Quentin Tarantino’s “Once Upon a Time … in Hollywood” is a nostalgic fable, alternate history, love letter to film, violent fantasy. Production designer Barbara Ling says it’s also very personal.

“It is his epic. It’s extremely personal to Quentin,” she said on the Sony lot. “He always says, ‘This is how I became a filmmaker. Growing up [here], my mom letting me go to movies really early. Watching TV. Whenever I could, going to the bookstore or poster shop, getting another comic.’ Everything was geared toward what he was reading and watching.”

Tarantino’s deep knowledge of the area — Hollywood, the Valley — fuels the world of the film, just as Los Angeles native Ling’s does.

“He wanted as real as we could get, and not just landmarks.

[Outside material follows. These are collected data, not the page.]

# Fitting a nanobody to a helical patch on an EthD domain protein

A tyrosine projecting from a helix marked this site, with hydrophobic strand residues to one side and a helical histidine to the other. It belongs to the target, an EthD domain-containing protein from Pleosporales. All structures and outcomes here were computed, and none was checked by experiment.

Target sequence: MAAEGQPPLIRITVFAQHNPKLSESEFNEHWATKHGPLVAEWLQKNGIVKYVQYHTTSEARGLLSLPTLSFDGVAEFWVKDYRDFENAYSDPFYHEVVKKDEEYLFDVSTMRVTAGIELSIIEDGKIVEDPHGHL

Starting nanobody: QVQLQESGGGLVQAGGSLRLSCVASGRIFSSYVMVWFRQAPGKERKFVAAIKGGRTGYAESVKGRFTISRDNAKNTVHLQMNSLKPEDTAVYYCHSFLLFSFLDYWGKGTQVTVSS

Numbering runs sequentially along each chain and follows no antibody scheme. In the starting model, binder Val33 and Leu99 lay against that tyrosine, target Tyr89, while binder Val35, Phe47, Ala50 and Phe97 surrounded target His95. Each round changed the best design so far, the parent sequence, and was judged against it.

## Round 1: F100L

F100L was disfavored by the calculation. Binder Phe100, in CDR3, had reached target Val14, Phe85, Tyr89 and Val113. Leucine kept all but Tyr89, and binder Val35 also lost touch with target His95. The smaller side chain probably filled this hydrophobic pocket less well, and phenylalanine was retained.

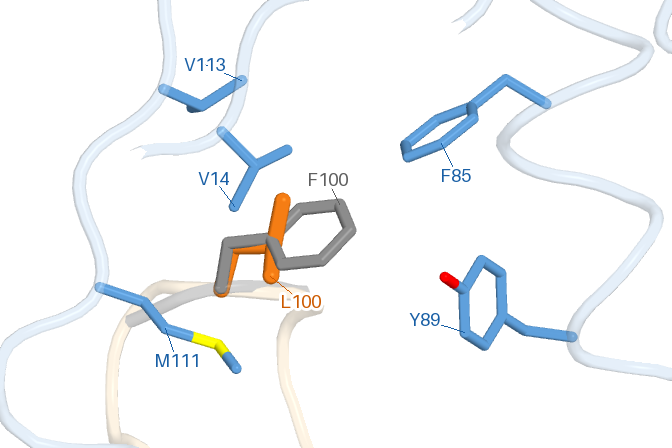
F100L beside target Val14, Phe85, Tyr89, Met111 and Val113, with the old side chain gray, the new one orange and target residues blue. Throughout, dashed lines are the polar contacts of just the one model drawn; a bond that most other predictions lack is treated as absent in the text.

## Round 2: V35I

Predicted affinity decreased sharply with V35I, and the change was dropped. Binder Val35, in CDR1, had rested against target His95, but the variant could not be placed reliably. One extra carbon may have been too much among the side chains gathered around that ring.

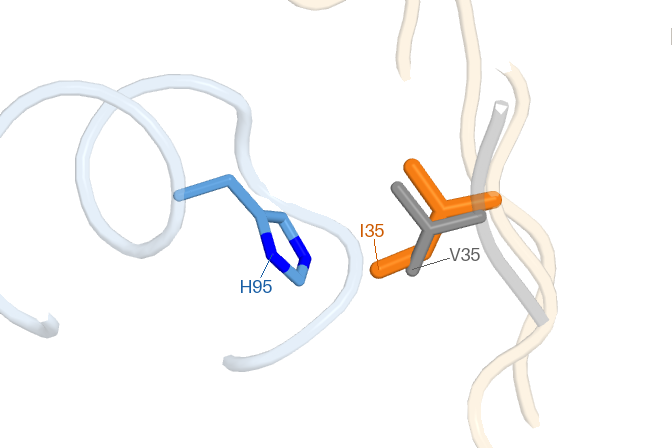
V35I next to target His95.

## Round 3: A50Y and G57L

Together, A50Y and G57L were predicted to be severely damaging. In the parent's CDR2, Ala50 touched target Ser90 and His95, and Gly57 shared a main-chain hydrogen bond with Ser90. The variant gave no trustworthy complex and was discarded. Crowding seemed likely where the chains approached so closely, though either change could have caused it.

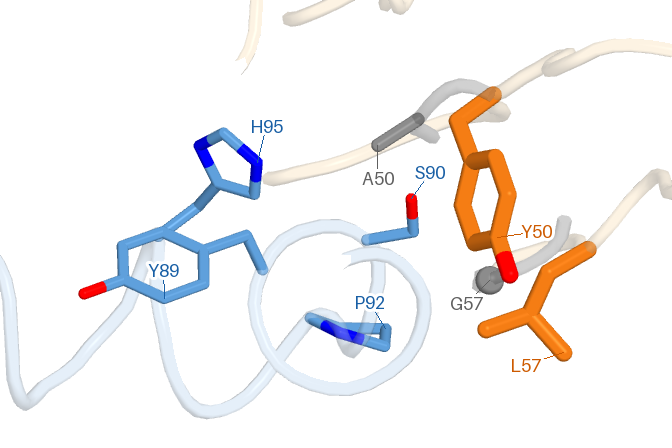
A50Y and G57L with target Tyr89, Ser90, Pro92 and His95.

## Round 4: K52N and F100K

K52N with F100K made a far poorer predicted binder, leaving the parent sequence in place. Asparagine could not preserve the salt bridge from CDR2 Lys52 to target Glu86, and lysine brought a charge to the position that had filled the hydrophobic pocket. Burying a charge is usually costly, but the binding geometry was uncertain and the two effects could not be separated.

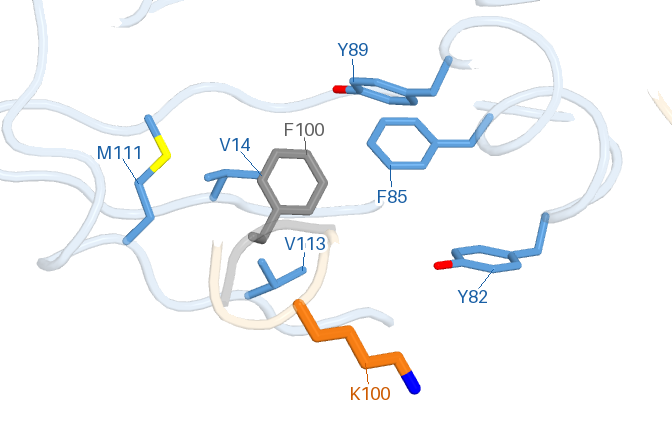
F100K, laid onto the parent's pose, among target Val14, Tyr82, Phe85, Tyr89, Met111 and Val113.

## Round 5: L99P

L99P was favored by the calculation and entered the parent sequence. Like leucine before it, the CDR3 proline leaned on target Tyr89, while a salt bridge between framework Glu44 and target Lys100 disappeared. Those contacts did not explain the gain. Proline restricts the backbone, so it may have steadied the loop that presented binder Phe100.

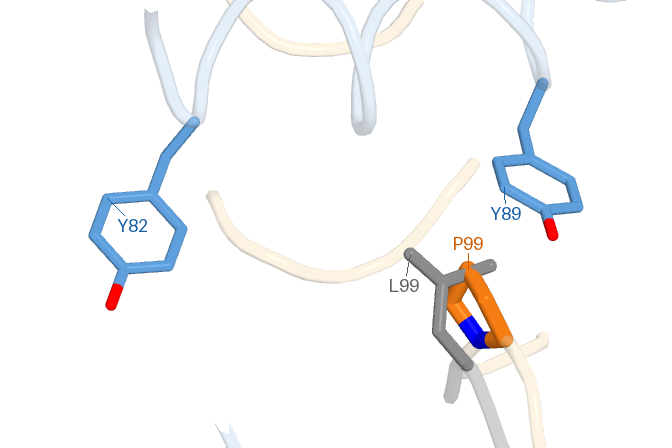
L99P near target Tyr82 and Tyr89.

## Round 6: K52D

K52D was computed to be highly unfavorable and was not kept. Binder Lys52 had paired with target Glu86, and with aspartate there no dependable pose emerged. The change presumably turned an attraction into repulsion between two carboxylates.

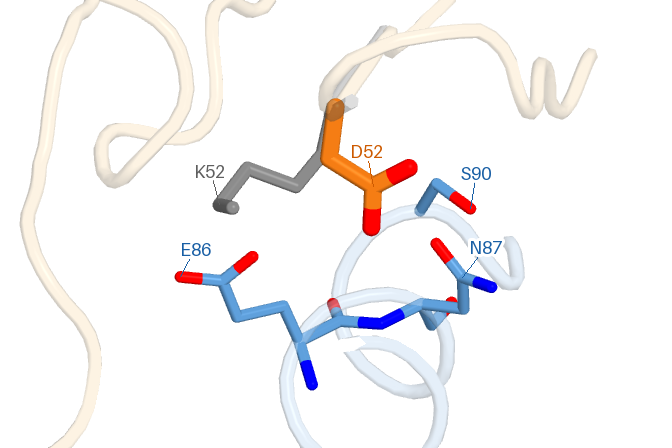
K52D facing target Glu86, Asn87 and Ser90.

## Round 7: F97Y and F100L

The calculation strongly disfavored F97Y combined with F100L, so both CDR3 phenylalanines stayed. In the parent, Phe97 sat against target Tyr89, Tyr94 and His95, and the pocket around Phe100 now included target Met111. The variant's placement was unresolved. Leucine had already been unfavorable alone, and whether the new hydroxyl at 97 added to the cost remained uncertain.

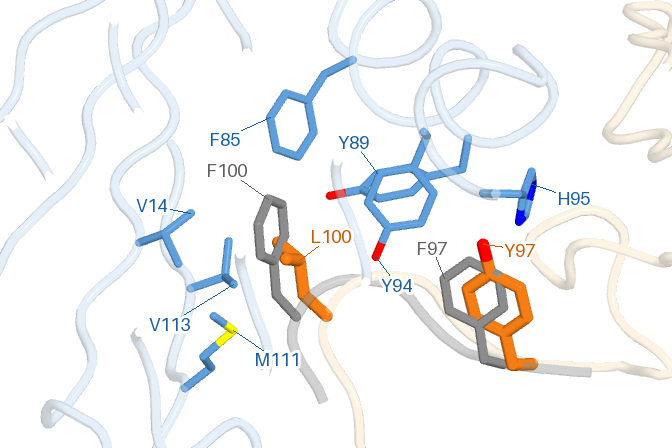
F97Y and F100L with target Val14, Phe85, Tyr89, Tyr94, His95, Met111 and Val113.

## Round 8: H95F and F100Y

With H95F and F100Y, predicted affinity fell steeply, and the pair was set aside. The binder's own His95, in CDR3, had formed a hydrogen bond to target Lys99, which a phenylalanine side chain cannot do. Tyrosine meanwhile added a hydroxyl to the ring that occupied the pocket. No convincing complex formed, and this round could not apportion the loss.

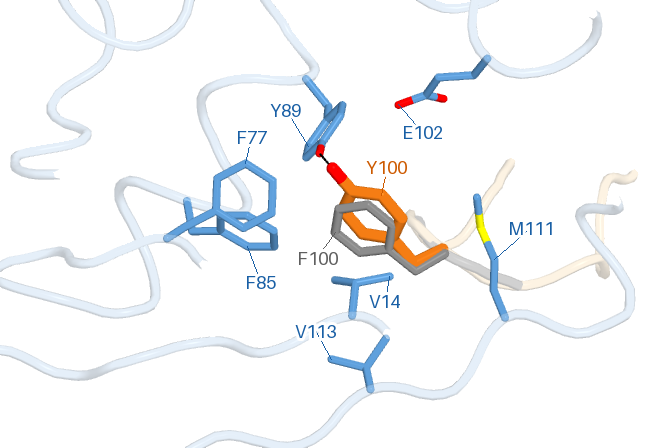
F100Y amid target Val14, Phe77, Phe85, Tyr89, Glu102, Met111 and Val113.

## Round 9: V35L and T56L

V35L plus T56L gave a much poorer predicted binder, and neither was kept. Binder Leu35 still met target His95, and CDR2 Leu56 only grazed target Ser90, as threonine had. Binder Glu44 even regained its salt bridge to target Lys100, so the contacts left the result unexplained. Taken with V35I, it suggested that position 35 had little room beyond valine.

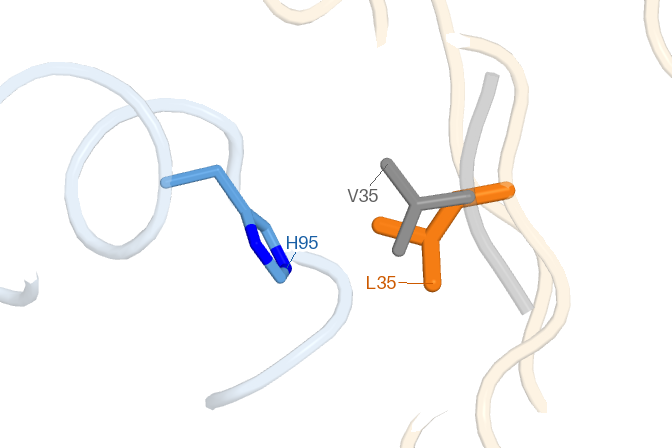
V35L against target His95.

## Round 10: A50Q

He would say, ‘I really like Van Nuys Boulevard. As a kid, I was driving on Van Nuys Boulevard in Panorama City — that’s where we used to go shopping.’

“The greatest line he ever said to me in terms of how things [for the film] were perceived was, ‘Imagine an 8-year-old lying in the back of his mom’s car, and his point of view.’ ”

Much has been made of the film’s restoration of 1969 Hollywood — the era-appropriate mural on Hollywood’s Aquarius Theatre, so many iconic façades in Westwood Village and Hollywood Boulevard. The production even repainted crosswalks to resemble those of the time.